#### [WHAT TO DO]
Only some lines are wanted. Transcribe, exactly, the lines below from the line with "Mutating a minibinder" up to and including the line with "The target surface".

#### [DATA PROVIDED]
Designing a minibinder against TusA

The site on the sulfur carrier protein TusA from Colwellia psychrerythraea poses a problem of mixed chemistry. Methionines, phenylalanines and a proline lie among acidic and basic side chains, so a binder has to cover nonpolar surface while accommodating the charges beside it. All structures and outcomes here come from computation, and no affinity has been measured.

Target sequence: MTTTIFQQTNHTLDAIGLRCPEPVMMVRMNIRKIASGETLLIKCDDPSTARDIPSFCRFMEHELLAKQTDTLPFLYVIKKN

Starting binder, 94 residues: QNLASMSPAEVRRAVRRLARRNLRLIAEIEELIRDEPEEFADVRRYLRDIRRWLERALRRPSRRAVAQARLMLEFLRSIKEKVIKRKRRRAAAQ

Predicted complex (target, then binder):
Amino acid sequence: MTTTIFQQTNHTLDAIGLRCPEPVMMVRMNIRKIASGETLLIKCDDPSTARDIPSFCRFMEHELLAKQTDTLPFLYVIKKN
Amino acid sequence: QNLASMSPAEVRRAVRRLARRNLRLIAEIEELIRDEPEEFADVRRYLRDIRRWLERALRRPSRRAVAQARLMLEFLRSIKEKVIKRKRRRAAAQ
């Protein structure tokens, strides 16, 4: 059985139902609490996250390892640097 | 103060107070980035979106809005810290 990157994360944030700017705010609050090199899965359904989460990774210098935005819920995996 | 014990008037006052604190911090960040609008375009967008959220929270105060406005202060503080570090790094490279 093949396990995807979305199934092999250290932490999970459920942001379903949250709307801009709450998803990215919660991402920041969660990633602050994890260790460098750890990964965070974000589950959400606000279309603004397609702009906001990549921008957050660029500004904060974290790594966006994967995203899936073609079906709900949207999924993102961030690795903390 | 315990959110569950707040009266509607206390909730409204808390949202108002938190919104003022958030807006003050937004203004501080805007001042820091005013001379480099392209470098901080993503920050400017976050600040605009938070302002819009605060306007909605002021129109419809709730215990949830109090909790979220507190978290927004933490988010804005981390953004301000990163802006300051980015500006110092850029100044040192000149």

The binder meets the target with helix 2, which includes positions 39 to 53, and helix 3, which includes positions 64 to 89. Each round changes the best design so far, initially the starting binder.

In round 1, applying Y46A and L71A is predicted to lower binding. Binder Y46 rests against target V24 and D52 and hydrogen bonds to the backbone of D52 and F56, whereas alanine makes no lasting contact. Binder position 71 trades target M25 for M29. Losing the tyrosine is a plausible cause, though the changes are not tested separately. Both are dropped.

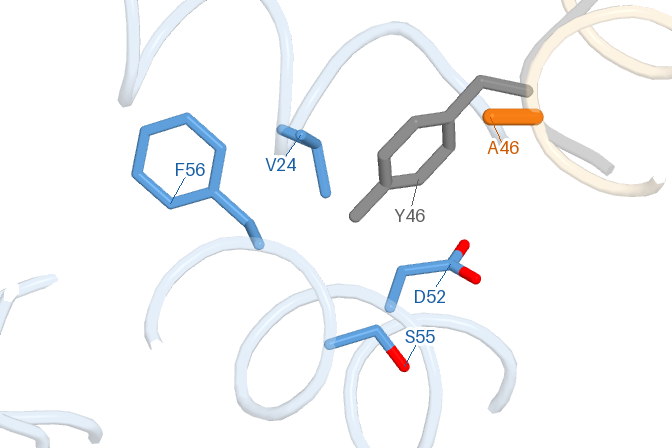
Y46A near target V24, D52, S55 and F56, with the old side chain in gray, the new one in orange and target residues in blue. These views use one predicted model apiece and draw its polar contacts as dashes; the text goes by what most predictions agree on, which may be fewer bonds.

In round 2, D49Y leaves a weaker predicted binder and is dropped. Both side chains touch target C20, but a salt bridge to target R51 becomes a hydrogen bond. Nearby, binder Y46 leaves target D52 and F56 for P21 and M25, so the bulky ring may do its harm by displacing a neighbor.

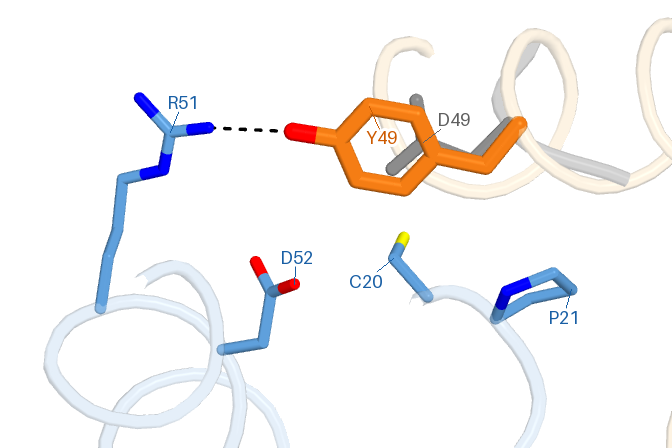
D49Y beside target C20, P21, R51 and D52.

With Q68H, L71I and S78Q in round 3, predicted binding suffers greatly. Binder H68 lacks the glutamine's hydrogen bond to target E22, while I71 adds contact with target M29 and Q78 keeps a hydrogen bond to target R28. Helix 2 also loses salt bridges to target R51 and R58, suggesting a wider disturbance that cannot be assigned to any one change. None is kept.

---

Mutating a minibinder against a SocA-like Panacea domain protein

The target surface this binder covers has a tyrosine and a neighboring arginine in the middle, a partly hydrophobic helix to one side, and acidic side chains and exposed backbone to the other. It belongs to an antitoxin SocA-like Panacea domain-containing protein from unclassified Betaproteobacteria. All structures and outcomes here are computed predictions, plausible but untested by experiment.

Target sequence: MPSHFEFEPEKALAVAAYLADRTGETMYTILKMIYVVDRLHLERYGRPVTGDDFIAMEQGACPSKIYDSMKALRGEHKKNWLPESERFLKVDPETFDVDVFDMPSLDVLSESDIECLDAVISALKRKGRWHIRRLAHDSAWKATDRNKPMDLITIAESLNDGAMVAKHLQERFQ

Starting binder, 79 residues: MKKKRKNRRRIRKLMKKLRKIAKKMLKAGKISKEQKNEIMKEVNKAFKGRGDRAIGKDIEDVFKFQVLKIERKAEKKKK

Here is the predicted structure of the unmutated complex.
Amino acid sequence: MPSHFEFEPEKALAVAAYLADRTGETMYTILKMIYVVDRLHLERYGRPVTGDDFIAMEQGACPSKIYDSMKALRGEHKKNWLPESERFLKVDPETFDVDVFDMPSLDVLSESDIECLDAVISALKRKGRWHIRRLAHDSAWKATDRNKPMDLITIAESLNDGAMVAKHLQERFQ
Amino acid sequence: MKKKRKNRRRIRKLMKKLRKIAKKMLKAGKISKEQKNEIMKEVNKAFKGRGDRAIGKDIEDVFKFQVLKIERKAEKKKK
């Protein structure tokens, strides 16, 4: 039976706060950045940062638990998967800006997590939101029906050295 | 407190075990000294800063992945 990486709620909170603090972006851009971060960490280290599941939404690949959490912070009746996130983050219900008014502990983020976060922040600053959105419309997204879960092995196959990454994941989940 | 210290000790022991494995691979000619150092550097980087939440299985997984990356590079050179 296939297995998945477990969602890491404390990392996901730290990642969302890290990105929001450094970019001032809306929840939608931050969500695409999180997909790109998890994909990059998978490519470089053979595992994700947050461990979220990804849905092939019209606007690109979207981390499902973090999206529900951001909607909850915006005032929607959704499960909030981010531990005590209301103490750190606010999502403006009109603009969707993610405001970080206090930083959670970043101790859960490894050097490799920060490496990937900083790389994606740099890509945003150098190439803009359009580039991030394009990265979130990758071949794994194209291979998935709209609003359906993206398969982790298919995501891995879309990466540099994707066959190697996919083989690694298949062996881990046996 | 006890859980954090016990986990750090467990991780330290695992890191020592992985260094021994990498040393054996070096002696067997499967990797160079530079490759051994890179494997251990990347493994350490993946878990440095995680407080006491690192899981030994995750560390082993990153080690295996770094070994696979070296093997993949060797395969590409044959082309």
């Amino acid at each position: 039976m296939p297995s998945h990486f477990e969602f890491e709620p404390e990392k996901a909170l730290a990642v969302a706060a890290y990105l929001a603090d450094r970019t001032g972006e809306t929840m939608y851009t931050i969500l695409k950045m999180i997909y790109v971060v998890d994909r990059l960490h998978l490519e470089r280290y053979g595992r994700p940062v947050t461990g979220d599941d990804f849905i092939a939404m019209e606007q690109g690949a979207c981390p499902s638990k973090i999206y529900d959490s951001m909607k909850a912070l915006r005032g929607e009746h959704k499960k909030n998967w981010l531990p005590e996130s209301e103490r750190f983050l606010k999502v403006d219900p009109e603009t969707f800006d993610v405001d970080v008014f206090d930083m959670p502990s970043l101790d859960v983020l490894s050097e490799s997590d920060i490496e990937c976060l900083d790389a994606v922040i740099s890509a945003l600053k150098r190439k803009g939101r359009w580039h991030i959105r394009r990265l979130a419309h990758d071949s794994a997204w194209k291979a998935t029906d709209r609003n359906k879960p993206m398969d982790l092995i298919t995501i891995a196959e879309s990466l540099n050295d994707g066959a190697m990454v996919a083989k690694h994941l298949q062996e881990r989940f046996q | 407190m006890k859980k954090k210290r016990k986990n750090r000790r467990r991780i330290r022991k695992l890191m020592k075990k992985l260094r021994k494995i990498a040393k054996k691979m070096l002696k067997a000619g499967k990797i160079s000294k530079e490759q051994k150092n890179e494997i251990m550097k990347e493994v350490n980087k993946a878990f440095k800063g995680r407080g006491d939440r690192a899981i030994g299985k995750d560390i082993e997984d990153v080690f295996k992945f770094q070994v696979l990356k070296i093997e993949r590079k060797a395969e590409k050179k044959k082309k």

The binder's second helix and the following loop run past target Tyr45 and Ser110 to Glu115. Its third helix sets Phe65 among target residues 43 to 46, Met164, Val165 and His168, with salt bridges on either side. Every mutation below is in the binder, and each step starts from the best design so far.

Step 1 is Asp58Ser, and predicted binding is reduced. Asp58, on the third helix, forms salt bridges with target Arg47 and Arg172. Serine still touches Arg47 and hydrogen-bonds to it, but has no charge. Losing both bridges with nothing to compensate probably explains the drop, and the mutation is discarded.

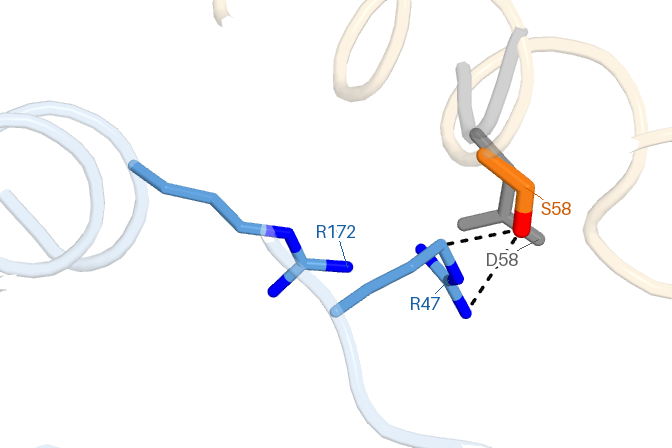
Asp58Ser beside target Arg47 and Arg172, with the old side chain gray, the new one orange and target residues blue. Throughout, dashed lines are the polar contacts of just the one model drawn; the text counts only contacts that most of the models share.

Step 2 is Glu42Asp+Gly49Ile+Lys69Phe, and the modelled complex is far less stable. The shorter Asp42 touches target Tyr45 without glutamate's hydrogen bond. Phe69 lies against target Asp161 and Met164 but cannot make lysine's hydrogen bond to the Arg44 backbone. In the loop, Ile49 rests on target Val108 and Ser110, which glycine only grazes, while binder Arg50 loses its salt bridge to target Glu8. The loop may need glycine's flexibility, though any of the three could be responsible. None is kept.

#### [EXERCISE ANSWER]
Mutating a minibinder against a SocA-like Panacea domain protein

The target surface this binder covers has a tyrosine and a neighboring arginine in the middle, a partly hydrophobic helix to one side, and acidic side chains and exposed backbone to the other. It belongs to an antitoxin SocA-like Panacea domain-containing protein from unclassified Betaproteobacteria. All structures and outcomes here are computed predictions, plausible but untested by experiment.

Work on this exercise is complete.